La desafección hacia la política no es ninguna novedad en España ni antes ni ahora, el dato relevante es la profundidad del distanciamiento. En los momentos de más ebullición política, allá por la transición, apenas el 39% declaraba tener interés en la vida política. Desde aquel 1978, la línea sufre una clara tendencia declinante con algún pico de interés en los cambios de gobierno de 1982, 1996 y 2004. Siempre ha despertado más sentimientos negativos que positivos en los ciudadanos, pero el desequilibrio actual es abrumador. En 1989 el 24,6% de los consultados por el CIS decía tener una buena predisposición hacia la política y el 77,9%, mala. Una ratio de 2,7. Pero en octubre de este año los que albergaban sentimientos positivos eran el 13,6% y los de los sentimientos negativos, el 84,4%. Una ratio de 6,2, casi el triple que hace 23 años.

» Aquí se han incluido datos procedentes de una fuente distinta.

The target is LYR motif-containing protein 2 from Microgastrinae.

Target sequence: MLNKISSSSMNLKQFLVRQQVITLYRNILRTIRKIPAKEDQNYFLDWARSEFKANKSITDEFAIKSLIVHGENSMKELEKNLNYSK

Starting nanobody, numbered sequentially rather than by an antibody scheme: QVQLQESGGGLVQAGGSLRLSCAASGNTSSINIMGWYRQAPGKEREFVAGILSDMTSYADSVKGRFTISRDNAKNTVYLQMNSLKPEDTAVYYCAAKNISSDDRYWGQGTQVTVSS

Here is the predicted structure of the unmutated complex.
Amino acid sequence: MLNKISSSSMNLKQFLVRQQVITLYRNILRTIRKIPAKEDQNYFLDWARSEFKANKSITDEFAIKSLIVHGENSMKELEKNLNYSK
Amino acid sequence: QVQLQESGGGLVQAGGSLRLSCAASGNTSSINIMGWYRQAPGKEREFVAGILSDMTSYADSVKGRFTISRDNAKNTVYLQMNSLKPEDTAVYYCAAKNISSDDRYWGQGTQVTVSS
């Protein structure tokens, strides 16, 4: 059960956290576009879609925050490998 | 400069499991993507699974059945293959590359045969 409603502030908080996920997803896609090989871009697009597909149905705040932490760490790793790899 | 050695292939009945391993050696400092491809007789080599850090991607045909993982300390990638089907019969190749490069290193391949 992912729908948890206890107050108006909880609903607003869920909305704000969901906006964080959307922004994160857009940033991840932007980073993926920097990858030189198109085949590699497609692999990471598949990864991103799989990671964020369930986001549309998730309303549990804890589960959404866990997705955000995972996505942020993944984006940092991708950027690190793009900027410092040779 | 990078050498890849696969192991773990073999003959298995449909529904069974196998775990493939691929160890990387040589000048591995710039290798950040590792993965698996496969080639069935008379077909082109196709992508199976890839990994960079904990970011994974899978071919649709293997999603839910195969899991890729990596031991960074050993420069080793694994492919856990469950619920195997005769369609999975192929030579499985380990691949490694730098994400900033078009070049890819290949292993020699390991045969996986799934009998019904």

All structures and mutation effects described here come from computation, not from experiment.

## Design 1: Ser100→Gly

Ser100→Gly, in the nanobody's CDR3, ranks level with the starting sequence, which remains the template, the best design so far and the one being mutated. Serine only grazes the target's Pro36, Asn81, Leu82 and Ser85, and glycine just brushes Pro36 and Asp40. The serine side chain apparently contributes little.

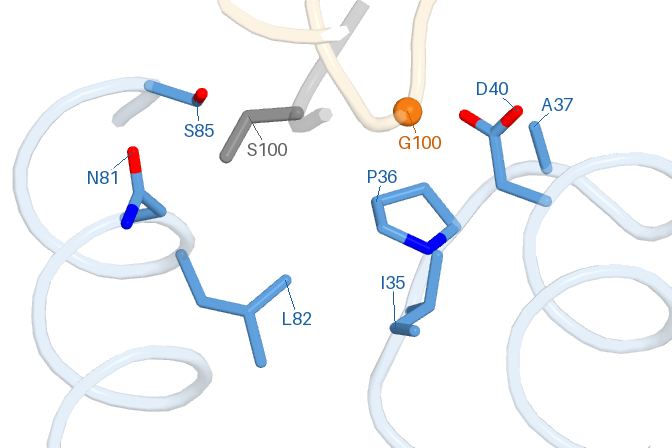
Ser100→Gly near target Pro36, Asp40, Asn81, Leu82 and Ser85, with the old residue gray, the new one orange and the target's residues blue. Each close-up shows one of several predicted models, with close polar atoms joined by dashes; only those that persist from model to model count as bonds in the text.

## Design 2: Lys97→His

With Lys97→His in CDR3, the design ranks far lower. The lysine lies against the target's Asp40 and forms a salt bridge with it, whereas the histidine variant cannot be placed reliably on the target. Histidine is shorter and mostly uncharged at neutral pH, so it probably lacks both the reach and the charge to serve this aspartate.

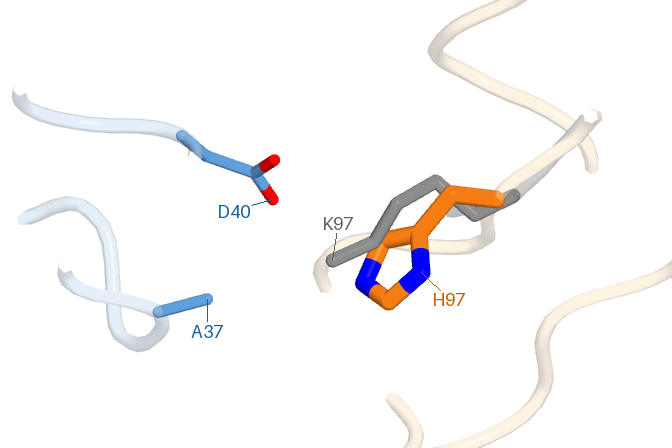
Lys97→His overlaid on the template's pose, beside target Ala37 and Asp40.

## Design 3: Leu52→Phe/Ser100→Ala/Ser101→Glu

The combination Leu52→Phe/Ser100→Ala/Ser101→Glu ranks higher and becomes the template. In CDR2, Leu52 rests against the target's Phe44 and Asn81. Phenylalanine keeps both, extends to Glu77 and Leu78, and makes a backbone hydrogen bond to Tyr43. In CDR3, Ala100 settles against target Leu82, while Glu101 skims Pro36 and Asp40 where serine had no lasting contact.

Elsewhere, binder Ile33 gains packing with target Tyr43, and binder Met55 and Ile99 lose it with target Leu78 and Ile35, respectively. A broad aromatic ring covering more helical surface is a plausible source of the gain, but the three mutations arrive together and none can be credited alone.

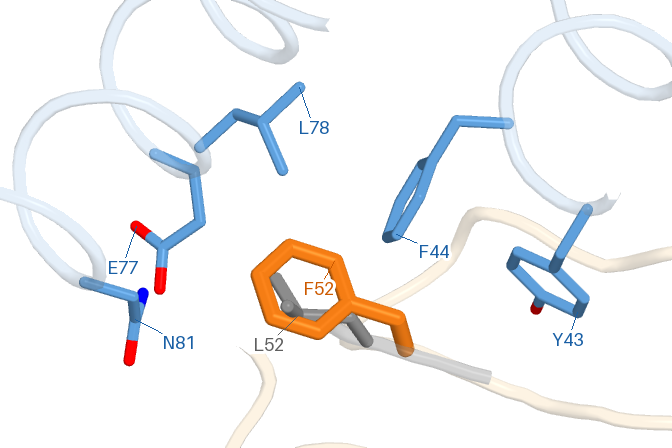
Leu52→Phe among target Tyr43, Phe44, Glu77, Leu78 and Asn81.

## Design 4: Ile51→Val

La desafección se entiende, según define el doctor en Ciencia Política Mariano Torcal, como «el sentimiento subjetivo de ineficacia, cinismo y falta de confianza en el proceso político, políticos e instituciones democráticas, que generan distanciamiento, pero sin cuestionar la legitimidad del régimen». Un enunciado que se tambalea porque el sistema también está en cuestión desde el momento en que siete de cada diez personas se quejan de su funcionamiento.

Las fuerzas políticas pese a ser en su mayoría conscientes de la situación exhiben una cintura de hormigón armado. El presidente del Gobierno, Mariano Rajoy, no está cómodo en este debate porque cada vez que ha sido preguntado por el asunto niega que exista una desafección hacia la política; la hay, dice, hacia «los malos políticos». El secretario general del PSOE, Alfredo Pérez Rubalcaba constata, en cambio, que existe «muchísima desafección política» por muchas razones y acepta que ahora no es la menor que ni su partido ni el PP han sabido derrotar a la crisis. El líder opositor opta por la manida receta de «abrir» los partidos a los ciudadanos, un remedio que a día de hoy es nada. El exministro socialista Jordi Sevilla, despojado de la mochila del escaparate político, sostiene que el problema radica en que los partidos han antepuesto «sus intereses electorales al bienestar del país» y el resultado es que «no resuelven los problemas» del ciudadano.

Lo más grave de todo quizá sea que el alejamiento, lejos de menguar, crece. El movimiento 15M convirtió el 'No nos representan' en la consigna estrella de sus concentraciones y manifestaciones. Quince meses después, para la plataforma 25S, la que rodeó el Congreso, el problema no era de representación, era 'Todos fuera'.